Deadwyler column: Serving those who have served

Published 12:00 am Tuesday, November 11, 2008

By Hugh Deadwyler
For the Salisbury Post
Veterans are all a special breed of people.
From basic training that molds a disparate group of individuals into a disciplined and fit unit to each individual’s specific duty assignment, the military leaves its stamp on every veteran.
I got into serving veterans, as a veteran outpatient myself, this way.
After being treated from a long slide into depression I was finally released from the hospital.
Lynn Bolick , my social worker, told me in 2003, “You’re not going to lie around all day with the sheet covering your head; you’re going to work at the VA.”
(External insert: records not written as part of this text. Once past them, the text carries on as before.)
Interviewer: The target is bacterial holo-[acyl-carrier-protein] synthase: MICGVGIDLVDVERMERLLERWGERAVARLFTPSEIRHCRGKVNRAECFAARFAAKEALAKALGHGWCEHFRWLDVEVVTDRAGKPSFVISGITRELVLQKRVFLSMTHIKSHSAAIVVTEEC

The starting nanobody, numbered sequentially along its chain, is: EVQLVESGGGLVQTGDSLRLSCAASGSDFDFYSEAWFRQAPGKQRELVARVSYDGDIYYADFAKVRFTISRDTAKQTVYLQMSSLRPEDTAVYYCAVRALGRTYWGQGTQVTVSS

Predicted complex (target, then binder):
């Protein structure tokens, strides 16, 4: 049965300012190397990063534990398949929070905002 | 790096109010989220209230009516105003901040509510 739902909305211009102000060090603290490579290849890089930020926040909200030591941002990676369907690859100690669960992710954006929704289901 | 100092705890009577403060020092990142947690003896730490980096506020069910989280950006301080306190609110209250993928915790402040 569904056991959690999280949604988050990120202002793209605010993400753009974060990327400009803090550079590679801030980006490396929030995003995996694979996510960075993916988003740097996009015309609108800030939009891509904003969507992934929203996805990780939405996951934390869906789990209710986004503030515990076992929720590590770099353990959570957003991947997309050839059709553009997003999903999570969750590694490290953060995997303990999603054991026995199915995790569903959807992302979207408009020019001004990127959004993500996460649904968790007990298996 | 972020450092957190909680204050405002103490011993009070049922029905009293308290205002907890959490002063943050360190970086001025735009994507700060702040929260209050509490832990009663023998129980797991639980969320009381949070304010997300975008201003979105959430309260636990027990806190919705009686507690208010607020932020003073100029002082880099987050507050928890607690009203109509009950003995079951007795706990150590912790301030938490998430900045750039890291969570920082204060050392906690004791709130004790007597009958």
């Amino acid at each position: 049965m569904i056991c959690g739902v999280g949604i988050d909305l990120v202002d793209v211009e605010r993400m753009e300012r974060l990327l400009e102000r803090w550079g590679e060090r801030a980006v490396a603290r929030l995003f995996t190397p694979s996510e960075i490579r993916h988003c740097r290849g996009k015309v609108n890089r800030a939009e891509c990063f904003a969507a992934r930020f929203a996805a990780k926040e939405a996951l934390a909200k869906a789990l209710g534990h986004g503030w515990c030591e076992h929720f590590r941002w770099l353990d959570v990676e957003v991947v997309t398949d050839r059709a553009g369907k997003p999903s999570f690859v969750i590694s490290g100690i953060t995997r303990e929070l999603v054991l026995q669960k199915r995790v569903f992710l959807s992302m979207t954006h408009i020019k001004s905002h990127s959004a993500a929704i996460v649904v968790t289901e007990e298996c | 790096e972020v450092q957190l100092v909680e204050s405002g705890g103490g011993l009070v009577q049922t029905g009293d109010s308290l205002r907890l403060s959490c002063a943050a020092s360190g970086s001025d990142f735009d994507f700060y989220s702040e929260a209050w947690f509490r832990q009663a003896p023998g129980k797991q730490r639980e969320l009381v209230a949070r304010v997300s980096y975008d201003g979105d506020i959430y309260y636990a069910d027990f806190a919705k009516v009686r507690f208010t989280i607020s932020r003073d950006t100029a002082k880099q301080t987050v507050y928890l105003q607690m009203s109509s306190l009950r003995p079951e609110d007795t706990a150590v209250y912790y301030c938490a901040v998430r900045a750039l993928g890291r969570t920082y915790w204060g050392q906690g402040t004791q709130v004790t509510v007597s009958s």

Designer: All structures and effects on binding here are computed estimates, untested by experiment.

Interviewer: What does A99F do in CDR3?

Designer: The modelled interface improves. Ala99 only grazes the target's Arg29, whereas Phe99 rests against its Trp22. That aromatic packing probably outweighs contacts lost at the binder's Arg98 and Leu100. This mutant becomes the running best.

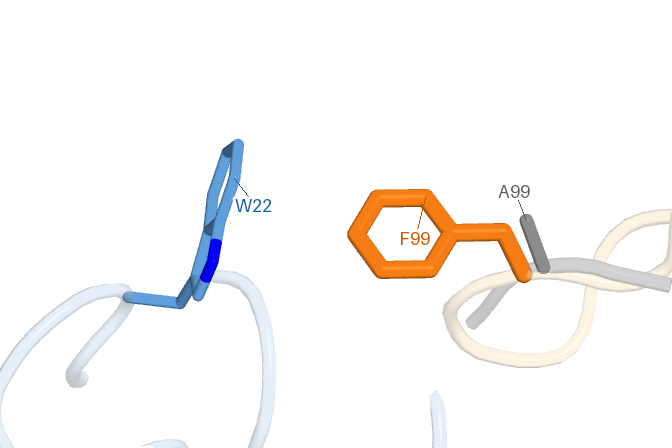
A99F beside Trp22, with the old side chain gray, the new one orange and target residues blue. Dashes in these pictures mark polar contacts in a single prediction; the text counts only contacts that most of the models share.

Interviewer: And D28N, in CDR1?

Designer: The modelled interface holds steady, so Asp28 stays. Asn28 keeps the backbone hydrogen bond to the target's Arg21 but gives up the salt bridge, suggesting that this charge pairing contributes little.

I gulped, and asked, “When Lynn?”
She said, “Tomorrow. I’ve got it all lined up with Holly Cormack, the incentive therapy job supervisor at the VA hospital.”
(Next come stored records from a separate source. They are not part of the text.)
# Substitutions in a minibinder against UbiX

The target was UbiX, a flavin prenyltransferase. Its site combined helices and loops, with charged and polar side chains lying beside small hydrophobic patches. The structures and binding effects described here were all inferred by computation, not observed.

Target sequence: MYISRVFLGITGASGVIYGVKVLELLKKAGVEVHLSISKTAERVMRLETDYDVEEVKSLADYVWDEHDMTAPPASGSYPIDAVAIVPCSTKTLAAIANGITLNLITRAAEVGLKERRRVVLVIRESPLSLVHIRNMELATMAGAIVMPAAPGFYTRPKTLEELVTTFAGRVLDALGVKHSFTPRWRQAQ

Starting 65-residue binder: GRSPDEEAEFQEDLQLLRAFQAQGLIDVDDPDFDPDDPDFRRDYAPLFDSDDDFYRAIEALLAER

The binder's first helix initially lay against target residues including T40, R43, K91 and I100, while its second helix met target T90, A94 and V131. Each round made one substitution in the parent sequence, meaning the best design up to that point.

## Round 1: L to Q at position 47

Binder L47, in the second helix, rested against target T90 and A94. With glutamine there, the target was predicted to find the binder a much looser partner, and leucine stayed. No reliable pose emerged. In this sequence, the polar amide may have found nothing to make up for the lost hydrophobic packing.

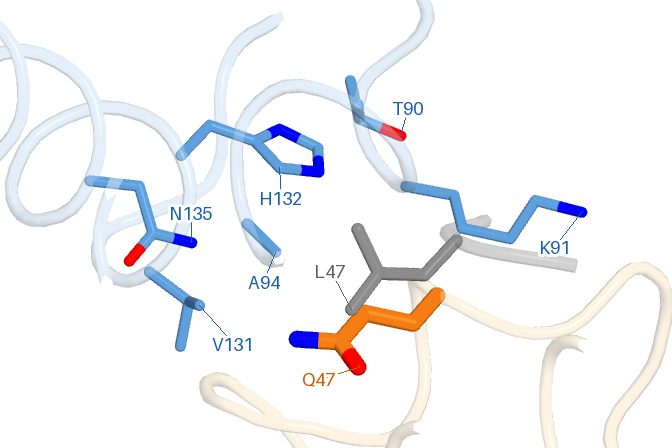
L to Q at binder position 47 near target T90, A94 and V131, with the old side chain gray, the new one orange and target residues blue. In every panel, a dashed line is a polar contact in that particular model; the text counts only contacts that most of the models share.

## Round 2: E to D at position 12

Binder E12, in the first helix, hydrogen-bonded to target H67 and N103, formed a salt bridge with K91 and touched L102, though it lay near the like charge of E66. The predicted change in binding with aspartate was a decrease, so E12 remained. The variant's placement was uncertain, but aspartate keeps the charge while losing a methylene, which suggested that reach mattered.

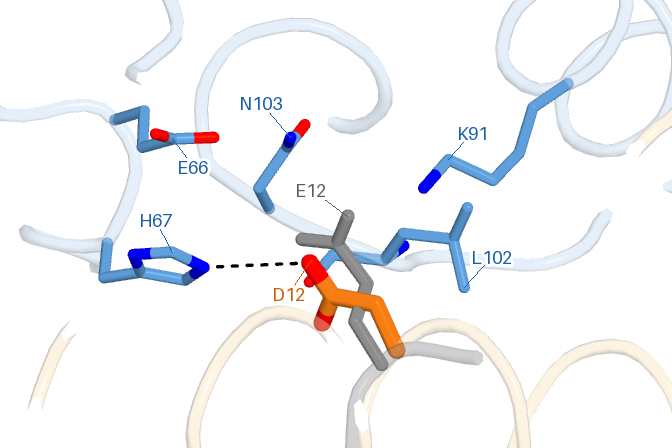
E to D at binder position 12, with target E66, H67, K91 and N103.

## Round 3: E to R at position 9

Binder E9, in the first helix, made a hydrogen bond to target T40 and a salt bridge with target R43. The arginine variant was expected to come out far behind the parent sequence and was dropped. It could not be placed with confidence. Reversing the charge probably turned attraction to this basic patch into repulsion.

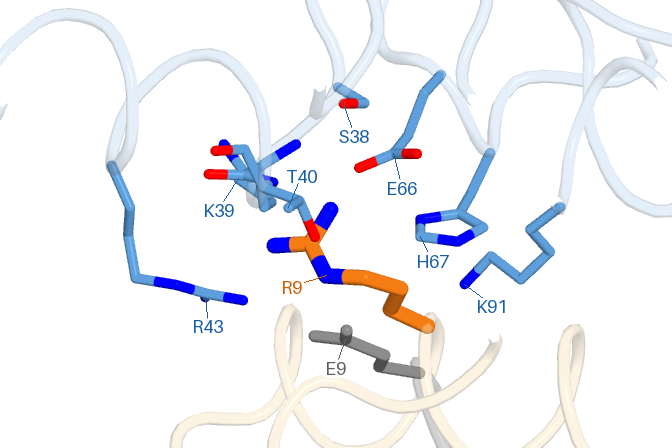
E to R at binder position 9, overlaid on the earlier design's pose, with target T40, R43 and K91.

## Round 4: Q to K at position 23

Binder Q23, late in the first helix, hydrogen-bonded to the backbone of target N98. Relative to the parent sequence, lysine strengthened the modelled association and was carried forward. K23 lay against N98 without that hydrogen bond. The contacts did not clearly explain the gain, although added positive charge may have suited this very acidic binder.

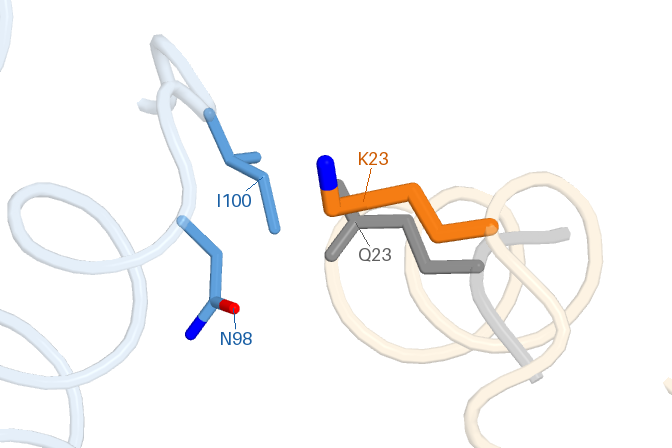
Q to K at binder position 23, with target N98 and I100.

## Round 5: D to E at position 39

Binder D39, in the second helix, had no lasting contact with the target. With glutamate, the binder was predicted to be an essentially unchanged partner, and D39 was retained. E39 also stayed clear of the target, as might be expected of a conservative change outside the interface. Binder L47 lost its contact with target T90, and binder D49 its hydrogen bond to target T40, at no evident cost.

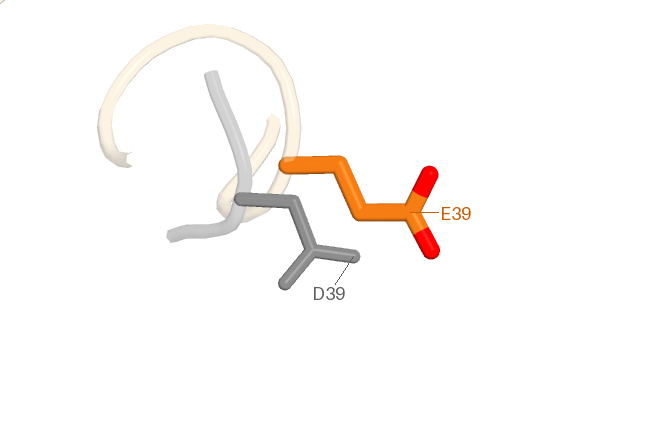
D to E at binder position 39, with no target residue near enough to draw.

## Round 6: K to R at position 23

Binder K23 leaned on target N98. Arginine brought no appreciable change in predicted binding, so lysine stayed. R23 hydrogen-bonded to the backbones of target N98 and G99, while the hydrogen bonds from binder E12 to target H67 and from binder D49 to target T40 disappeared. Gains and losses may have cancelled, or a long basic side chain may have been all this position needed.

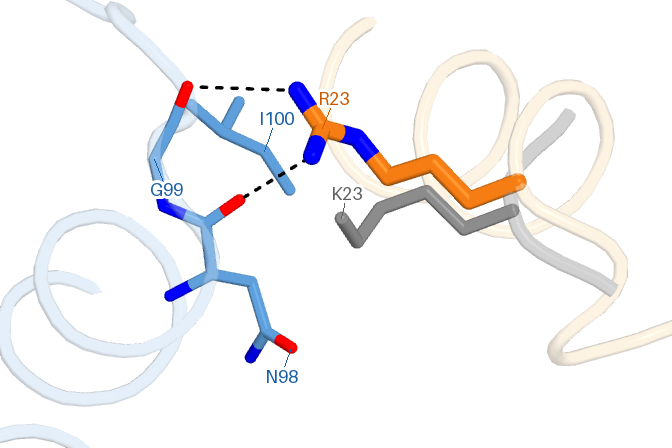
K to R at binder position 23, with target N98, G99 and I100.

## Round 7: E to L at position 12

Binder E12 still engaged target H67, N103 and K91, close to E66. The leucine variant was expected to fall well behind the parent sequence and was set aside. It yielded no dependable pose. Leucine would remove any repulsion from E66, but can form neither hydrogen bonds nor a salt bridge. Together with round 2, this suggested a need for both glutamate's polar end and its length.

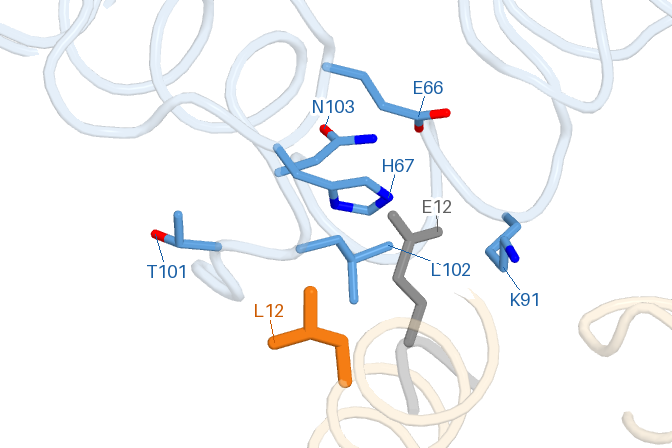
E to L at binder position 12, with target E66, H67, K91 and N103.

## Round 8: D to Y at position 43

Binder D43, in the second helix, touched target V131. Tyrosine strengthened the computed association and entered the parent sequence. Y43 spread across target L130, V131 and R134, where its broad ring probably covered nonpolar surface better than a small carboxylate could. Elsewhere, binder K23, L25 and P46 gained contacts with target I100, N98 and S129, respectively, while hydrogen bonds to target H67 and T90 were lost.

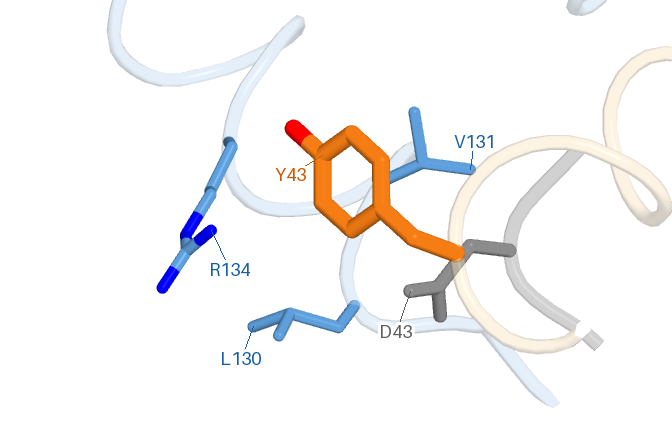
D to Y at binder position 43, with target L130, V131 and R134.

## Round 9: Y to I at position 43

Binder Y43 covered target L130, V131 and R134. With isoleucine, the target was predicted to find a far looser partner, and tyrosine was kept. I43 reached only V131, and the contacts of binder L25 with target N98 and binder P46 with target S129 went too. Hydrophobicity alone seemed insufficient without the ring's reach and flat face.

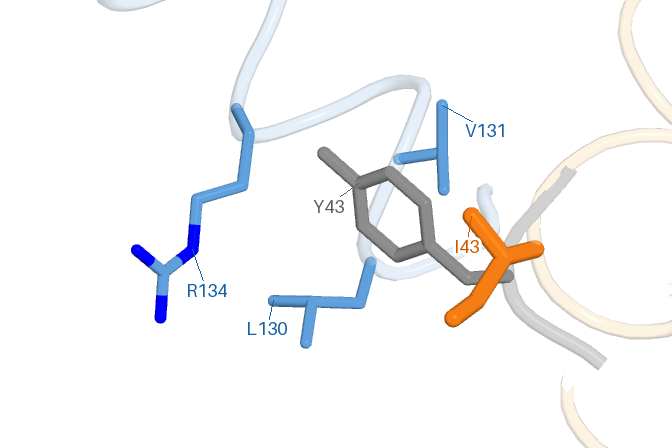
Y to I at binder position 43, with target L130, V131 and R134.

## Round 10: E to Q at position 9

I have a very cool job. It’s mostly patient transport, pushing the patients from their wards to our physical rehab clinic and then wheeling them back again. I get to meet and know a lot of really neat older vets in our Extended Care and Rehabilitation Building.
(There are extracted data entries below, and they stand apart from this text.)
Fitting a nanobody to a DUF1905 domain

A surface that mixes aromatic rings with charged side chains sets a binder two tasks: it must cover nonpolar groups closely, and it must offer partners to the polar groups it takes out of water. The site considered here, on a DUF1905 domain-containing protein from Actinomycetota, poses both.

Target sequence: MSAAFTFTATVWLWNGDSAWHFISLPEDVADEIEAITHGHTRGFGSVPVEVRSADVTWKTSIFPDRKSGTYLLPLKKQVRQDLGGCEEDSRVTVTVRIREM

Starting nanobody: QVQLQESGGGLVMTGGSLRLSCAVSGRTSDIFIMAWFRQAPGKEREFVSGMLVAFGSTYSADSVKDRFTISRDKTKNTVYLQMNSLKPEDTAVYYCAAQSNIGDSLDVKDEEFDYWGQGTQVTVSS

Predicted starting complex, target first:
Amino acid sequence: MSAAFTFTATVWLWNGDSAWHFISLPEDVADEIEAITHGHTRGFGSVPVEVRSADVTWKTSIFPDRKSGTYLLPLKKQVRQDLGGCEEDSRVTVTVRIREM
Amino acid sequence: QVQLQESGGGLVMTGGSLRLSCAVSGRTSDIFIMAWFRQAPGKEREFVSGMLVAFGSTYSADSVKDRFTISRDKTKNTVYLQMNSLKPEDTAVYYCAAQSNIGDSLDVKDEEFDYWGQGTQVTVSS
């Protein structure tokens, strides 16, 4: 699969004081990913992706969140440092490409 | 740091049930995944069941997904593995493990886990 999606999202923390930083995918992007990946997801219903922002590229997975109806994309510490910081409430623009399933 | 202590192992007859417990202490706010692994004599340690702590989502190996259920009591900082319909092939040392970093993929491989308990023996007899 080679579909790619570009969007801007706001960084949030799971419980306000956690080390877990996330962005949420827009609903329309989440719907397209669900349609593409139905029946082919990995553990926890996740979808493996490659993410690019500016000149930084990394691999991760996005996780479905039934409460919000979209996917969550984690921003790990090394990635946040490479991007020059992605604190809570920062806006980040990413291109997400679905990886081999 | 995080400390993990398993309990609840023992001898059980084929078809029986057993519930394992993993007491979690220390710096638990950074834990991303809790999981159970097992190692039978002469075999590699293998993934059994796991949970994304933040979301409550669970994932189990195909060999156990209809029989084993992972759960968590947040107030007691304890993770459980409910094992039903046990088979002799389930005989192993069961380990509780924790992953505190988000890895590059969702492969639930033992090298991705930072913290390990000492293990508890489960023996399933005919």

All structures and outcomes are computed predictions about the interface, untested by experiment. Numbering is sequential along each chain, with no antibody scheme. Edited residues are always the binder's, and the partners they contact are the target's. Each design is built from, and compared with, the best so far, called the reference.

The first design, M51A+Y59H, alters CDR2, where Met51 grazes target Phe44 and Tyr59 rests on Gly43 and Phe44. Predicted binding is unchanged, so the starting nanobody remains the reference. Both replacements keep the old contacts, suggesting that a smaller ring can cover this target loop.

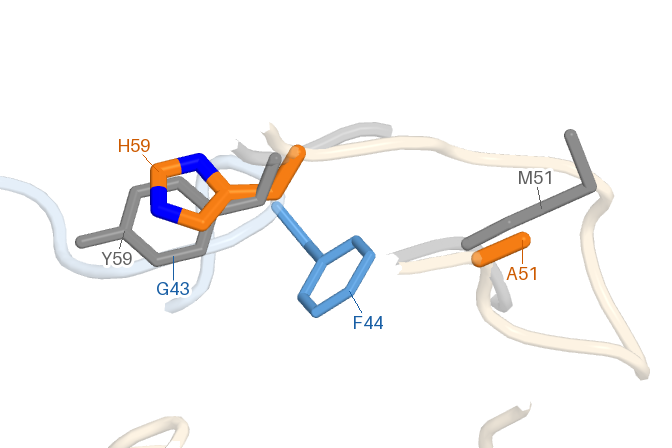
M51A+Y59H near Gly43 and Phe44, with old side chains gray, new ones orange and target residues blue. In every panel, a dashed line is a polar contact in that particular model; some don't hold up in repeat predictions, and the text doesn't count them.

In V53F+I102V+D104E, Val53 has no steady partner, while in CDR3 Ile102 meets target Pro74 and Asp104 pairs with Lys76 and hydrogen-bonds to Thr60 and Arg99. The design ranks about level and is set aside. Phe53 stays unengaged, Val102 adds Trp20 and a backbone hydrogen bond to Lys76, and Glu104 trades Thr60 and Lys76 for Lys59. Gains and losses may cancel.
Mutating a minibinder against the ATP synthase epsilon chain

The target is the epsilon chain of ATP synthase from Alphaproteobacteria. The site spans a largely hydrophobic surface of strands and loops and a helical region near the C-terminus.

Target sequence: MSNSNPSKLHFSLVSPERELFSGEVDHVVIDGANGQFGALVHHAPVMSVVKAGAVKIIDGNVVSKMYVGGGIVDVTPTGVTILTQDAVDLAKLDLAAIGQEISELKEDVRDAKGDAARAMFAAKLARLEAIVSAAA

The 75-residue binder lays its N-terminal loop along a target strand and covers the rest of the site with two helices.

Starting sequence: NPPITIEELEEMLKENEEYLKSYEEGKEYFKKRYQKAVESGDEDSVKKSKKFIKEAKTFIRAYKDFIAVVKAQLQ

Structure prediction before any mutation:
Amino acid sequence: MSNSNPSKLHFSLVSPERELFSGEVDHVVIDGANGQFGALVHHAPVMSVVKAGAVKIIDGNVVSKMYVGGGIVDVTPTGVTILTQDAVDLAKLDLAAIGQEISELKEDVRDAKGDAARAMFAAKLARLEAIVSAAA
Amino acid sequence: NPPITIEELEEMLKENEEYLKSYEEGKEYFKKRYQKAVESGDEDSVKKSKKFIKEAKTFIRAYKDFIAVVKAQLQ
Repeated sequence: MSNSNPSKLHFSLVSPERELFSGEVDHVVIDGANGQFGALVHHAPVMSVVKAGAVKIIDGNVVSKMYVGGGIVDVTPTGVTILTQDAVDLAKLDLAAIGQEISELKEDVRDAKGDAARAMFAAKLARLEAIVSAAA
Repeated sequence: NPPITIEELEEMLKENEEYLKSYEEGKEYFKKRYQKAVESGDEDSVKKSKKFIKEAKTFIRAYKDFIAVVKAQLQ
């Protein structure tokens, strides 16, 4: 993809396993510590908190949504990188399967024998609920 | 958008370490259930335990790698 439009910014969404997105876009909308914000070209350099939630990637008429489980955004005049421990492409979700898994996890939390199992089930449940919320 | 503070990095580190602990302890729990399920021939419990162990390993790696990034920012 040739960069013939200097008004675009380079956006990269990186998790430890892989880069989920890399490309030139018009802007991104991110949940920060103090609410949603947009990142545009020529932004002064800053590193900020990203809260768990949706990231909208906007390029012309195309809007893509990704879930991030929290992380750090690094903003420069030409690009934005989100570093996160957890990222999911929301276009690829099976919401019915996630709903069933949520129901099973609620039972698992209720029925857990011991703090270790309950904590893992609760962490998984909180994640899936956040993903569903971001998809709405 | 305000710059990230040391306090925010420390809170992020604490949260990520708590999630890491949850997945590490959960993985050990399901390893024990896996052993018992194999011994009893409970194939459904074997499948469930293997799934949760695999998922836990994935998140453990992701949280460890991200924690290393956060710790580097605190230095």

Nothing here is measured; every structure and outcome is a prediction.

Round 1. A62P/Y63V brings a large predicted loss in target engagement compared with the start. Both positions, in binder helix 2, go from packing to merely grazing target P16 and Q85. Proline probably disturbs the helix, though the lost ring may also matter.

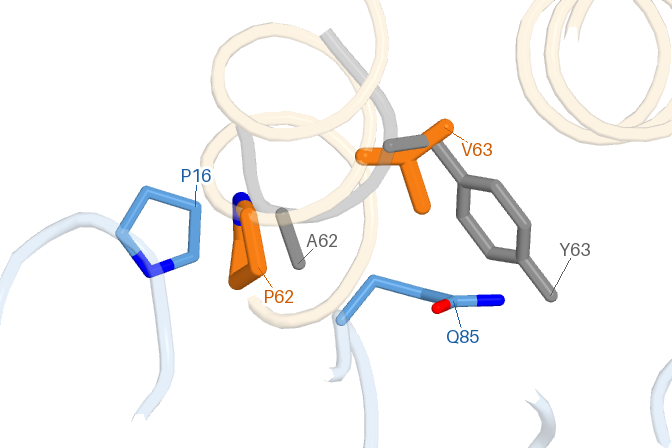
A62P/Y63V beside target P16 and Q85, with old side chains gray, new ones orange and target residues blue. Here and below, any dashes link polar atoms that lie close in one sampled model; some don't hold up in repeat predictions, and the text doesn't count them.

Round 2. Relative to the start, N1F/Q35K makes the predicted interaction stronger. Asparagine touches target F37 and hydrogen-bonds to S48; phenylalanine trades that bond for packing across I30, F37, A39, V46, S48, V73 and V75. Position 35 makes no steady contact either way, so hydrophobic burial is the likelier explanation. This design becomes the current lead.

We have so many vets with diabetes complications that it motivated me to lose 50 pounds and go on an exercise regimen to keep my diabetes in tight control.
I make ample pocket money, plus enough to buy my gas and lunch (Actually my lunch is taken care of by Sam Warlick and company, who serve in Rowan County’s free “Lunch and More Program” for seniors.)
It’s an on -all job, so I have lots of chill time to read and write in between my clinical duties of retrieving patients and going to get wheelchair parts.
On-call jobs are neat. In the ’90s I had a job working in security, for a lot of retired WWII veterans, at a very large senior living facility. I worked the third, overnight shift. I’ve always found it kind of exciting to stay up all night.
In between rounds, on a golf cart, I had plenty of time to read. There was another guard on duty with me. We coordinated first responders to the resident’s apartments when there was a medical emergency. So things could get real exciting, from time to time, in the middle of the night.
Back to now at the VA hospital… Some of my gifted clinician “bosses” I work for, and have worked for include: Eric Andrews, Leanetta Chambers, Tom O’Neil (print shop supervisor,) Dee Dee Macaulay, Julia Merrick and Mike Meyerhoeffer…
Things are well at the VA Medical Center here in Salisbury.

LifePlus columnist Hugh Deadwyler lives in Salisbury.